Problem to work on:
What do the lines from the top of the data through the line with "And here is" say? Quote them exactly and include both ends.

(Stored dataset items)
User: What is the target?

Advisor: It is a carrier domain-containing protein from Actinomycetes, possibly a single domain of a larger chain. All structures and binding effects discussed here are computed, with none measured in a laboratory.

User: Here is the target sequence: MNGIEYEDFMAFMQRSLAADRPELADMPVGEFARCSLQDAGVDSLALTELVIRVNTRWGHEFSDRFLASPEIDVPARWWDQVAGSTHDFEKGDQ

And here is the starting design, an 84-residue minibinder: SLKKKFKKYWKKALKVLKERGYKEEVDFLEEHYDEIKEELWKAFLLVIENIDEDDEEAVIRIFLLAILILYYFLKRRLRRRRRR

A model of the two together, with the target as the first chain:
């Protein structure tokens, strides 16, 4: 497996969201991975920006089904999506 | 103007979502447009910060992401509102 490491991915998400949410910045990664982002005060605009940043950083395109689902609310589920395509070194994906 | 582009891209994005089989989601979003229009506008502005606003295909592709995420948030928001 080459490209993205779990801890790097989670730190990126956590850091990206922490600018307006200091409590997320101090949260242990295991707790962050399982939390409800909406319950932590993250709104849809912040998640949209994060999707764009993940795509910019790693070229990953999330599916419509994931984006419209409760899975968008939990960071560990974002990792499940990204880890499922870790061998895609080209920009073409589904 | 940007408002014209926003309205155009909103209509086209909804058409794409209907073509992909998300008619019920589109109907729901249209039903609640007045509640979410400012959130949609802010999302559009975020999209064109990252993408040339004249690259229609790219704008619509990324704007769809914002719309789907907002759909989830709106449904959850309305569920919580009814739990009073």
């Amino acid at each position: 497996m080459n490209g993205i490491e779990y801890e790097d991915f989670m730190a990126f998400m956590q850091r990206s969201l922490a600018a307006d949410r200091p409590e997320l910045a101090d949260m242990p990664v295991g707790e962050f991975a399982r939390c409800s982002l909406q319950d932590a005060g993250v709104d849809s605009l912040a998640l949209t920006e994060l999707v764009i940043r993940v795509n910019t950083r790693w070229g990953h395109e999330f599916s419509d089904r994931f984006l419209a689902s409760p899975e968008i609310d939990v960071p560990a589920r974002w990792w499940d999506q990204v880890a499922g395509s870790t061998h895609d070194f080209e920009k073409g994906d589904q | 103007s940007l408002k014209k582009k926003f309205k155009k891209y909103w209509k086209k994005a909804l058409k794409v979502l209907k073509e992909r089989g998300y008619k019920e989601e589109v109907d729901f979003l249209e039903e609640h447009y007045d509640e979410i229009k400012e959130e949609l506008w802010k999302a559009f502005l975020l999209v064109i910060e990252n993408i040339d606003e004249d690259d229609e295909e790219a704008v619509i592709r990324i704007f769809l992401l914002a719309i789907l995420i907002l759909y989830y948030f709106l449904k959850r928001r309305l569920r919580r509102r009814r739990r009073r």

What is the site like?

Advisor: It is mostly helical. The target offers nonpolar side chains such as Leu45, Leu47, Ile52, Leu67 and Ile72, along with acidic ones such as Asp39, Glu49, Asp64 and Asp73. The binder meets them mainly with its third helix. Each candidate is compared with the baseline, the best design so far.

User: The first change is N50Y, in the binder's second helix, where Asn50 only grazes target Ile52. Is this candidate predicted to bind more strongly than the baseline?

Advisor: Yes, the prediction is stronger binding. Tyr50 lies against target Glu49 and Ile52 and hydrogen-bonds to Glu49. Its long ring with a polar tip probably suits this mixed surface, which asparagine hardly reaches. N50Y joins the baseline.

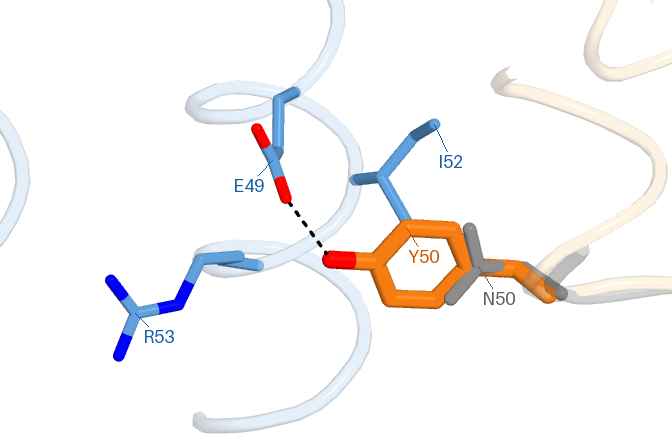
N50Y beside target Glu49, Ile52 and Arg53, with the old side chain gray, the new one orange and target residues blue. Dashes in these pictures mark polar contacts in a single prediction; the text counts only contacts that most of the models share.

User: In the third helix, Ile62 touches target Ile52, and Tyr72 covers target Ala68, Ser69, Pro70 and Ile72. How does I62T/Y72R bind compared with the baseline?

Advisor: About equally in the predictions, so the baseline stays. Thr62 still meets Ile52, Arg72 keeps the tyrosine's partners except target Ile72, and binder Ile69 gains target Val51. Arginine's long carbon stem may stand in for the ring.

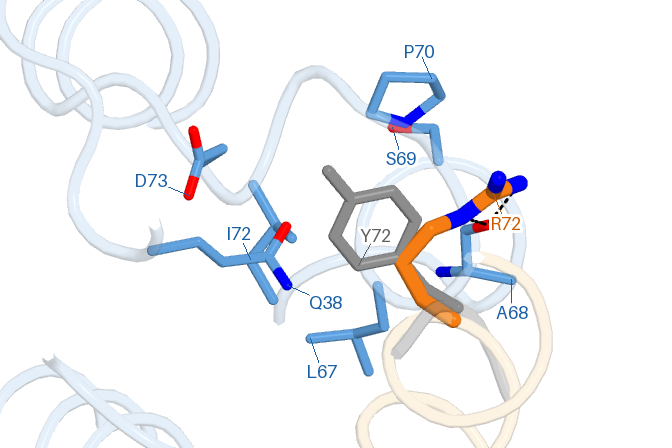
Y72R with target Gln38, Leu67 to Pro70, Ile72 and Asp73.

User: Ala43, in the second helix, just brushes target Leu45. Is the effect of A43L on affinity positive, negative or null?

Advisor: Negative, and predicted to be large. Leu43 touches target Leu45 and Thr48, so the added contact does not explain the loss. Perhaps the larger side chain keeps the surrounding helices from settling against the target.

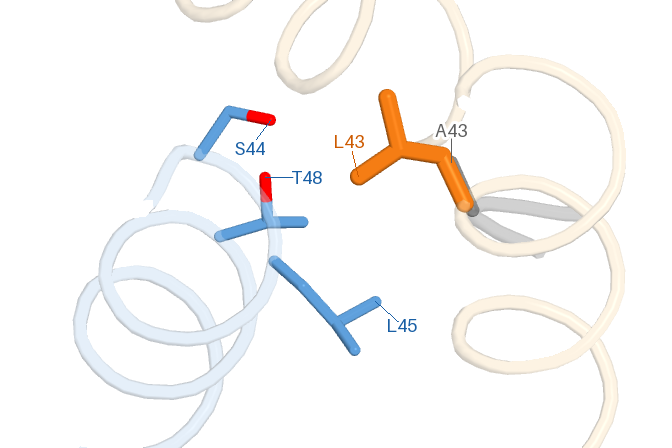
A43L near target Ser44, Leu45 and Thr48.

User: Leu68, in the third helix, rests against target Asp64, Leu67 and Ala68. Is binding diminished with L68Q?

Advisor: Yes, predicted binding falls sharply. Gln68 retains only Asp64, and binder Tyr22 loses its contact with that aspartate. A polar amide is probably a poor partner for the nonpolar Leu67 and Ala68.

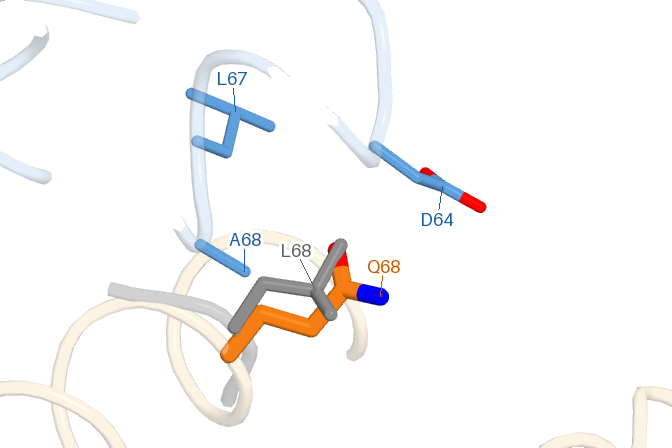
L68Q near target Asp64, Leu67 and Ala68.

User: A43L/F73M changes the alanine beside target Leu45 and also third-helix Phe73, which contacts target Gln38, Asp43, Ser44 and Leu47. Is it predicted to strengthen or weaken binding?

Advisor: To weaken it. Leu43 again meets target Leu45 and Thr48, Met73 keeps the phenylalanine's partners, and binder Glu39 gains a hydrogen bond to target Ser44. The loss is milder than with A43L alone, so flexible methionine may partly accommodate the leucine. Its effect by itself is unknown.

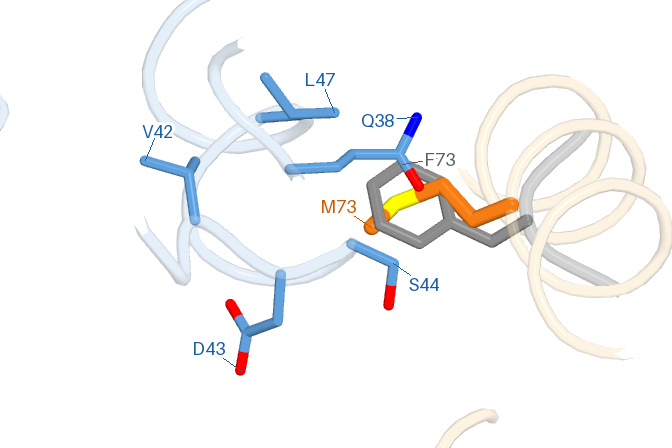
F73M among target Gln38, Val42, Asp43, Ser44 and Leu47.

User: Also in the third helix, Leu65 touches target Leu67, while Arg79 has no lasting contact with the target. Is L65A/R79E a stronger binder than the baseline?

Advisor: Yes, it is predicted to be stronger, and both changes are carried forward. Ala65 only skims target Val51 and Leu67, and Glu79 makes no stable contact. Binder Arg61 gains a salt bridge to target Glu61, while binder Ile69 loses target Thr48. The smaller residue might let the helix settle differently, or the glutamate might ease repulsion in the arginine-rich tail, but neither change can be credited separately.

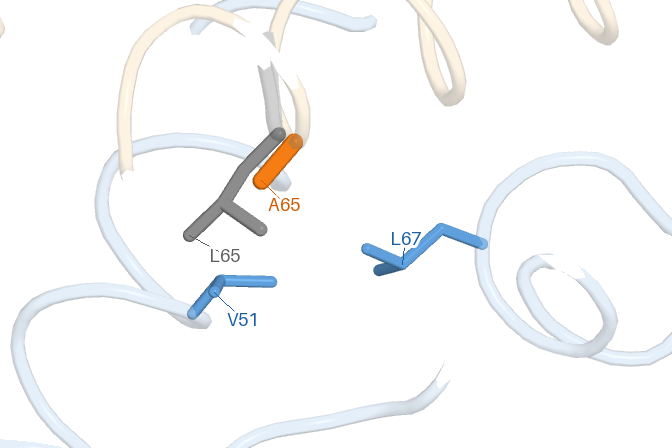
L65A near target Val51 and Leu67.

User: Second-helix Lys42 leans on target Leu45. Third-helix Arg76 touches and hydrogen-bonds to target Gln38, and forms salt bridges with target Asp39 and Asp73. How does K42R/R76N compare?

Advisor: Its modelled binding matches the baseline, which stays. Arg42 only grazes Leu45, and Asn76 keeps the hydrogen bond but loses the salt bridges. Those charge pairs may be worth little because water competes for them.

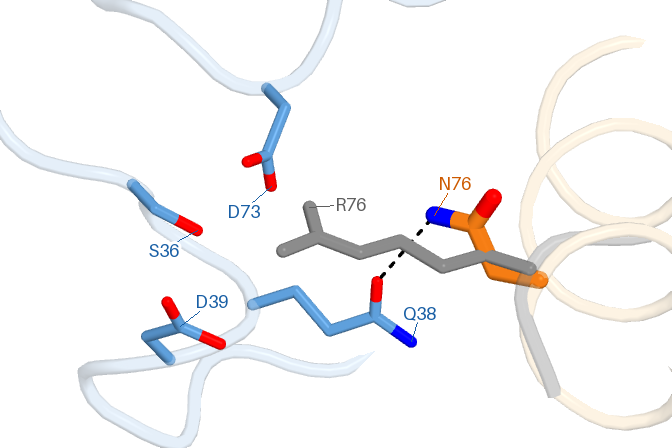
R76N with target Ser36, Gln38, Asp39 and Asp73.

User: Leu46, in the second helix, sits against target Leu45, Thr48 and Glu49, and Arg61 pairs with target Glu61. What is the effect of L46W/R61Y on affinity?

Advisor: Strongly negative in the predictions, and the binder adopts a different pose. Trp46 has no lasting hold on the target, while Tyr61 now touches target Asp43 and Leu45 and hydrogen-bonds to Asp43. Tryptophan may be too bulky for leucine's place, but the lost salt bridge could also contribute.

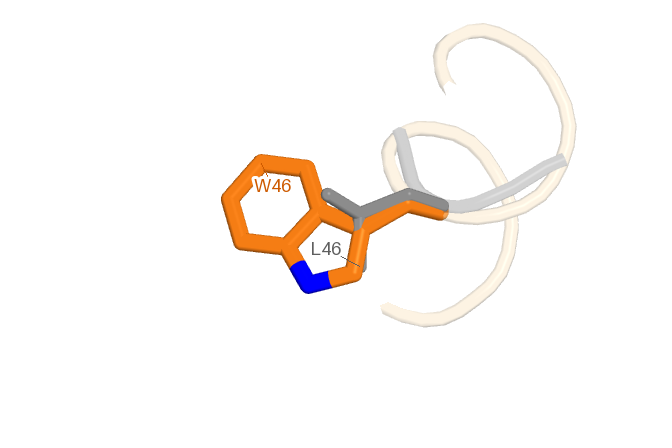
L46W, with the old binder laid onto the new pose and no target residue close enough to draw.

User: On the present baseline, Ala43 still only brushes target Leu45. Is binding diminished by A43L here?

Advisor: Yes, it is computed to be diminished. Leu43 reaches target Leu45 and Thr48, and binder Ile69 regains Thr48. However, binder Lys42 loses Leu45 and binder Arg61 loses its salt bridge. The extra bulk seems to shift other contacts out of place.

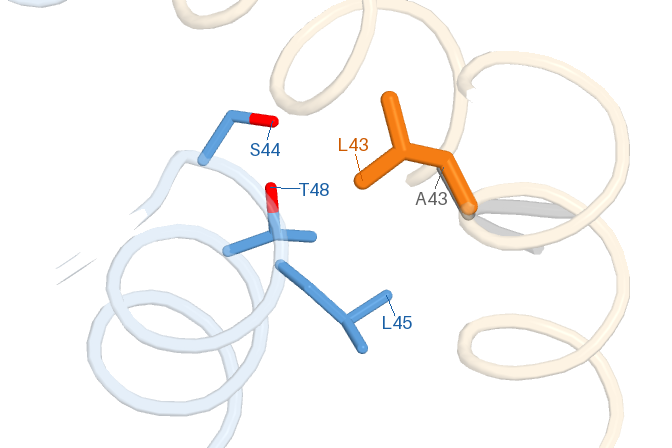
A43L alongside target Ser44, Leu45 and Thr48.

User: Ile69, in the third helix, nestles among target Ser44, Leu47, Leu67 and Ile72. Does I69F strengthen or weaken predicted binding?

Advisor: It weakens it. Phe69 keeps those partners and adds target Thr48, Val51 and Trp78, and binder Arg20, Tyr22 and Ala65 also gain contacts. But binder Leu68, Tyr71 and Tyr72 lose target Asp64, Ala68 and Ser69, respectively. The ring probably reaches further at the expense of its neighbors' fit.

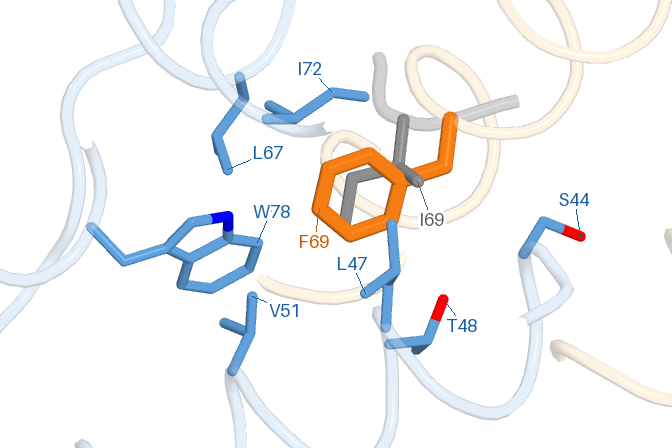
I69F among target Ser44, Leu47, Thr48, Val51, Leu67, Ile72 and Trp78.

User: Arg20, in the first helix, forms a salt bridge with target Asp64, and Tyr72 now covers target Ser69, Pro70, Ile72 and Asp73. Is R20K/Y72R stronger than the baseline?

Finished exercise:
User: What is the target?

Advisor: It is a carrier domain-containing protein from Actinomycetes, possibly a single domain of a larger chain. All structures and binding effects discussed here are computed, with none measured in a laboratory.

User: Here is the target sequence: MNGIEYEDFMAFMQRSLAADRPELADMPVGEFARCSLQDAGVDSLALTELVIRVNTRWGHEFSDRFLASPEIDVPARWWDQVAGSTHDFEKGDQ

And here is the starting design, an 84-residue minibinder: SLKKKFKKYWKKALKVLKERGYKEEVDFLEEHYDEIKEELWKAFLLVIENIDEDDEEAVIRIFLLAILILYYFLKRRLRRRRRR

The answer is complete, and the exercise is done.